Un tribunal de apelaciones californiano denegó hoy la moción de la defensa del médico Conrad Murray, acusado de homicidio involuntario por la muerte de Michael Jackson, para aislar al jurado de influencias externas mientras dure el juicio, publicó Los Angeles Times.

Esa decisión se conoció un día antes de que arranque el proceso de selección del jurado que se encargará de determinar si el doctor personal del "rey del pop" es responsable del fallecimiento del artista, que se produjo el 25 de junio de 2009.

Está previsto que la primera vista para exponer el caso al jurado tenga lugar el 26 de septiembre y que las sesiones despierten un alto interés mediático.

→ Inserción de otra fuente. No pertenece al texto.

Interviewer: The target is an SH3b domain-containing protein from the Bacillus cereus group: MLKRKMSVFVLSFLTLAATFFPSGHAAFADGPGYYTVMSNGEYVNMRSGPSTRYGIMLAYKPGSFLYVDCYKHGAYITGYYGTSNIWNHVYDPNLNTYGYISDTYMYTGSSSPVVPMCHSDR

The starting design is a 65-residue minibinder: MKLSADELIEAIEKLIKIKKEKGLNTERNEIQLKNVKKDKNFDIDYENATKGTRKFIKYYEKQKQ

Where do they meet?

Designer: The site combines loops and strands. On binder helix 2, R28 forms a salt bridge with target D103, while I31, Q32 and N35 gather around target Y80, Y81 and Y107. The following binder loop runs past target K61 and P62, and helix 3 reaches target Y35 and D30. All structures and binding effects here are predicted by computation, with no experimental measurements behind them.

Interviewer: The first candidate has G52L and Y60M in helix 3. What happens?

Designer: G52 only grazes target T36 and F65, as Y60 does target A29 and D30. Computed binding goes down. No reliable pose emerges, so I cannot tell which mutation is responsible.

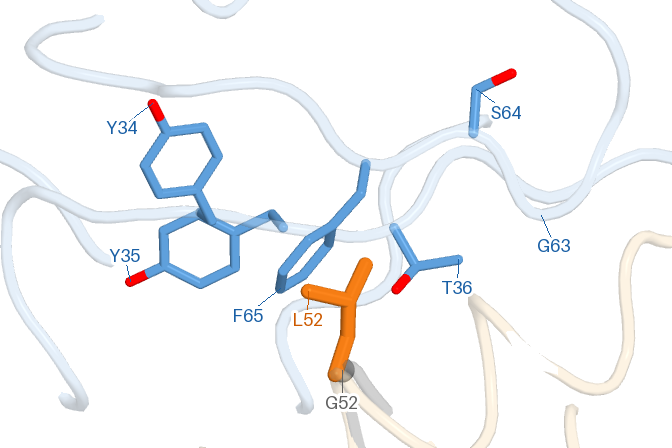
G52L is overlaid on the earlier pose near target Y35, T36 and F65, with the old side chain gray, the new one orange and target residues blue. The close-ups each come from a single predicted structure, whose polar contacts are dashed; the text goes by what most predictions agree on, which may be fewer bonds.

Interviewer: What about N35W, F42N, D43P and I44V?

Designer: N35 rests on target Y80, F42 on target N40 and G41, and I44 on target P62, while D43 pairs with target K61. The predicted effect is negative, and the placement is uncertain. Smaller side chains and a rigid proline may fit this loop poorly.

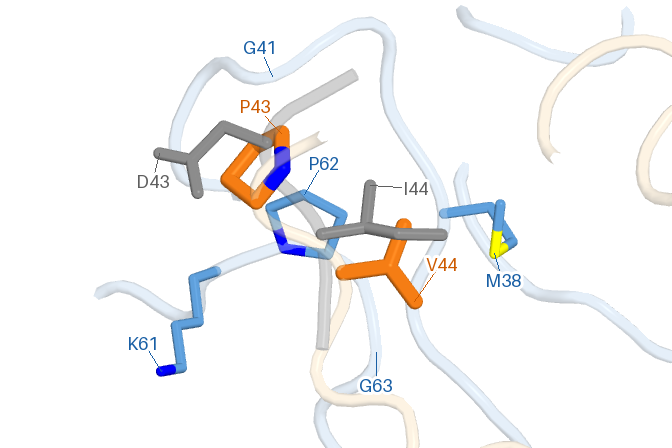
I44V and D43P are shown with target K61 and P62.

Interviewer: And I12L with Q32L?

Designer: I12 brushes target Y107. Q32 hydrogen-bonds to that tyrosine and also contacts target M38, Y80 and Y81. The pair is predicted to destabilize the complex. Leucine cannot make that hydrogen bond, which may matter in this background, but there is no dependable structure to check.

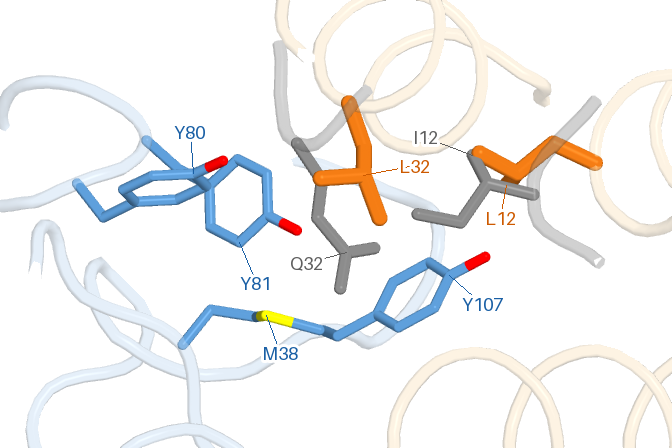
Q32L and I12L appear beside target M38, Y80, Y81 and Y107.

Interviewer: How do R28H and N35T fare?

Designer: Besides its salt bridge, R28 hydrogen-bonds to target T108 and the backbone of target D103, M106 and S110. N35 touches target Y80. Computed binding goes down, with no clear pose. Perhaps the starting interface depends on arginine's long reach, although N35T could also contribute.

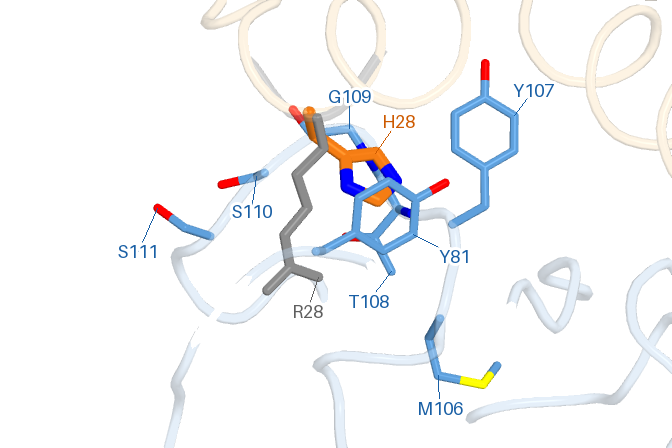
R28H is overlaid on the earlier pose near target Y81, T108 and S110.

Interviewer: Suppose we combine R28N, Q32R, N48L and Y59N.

Por ello, los abogados de Murray habían pedido al juez de la Corte Superior del condado de Los Ángeles Michael Pastor que "secuestrara" al jurado durante el juicio.

La defensa del acusado considera que los miembros del jurado podrían ser influidos por lo que diga la opinión pública.

Pero Pastor consideró que no hace falta tomar esa medida drástica, que supondría además un elevado coste para las arcas públicas, para garantizar un juicio justo, aunque la defensa del médico apeló la semana pasada y pidió que se pospusieran los trámites judiciales mientras se dirimía la cuestión.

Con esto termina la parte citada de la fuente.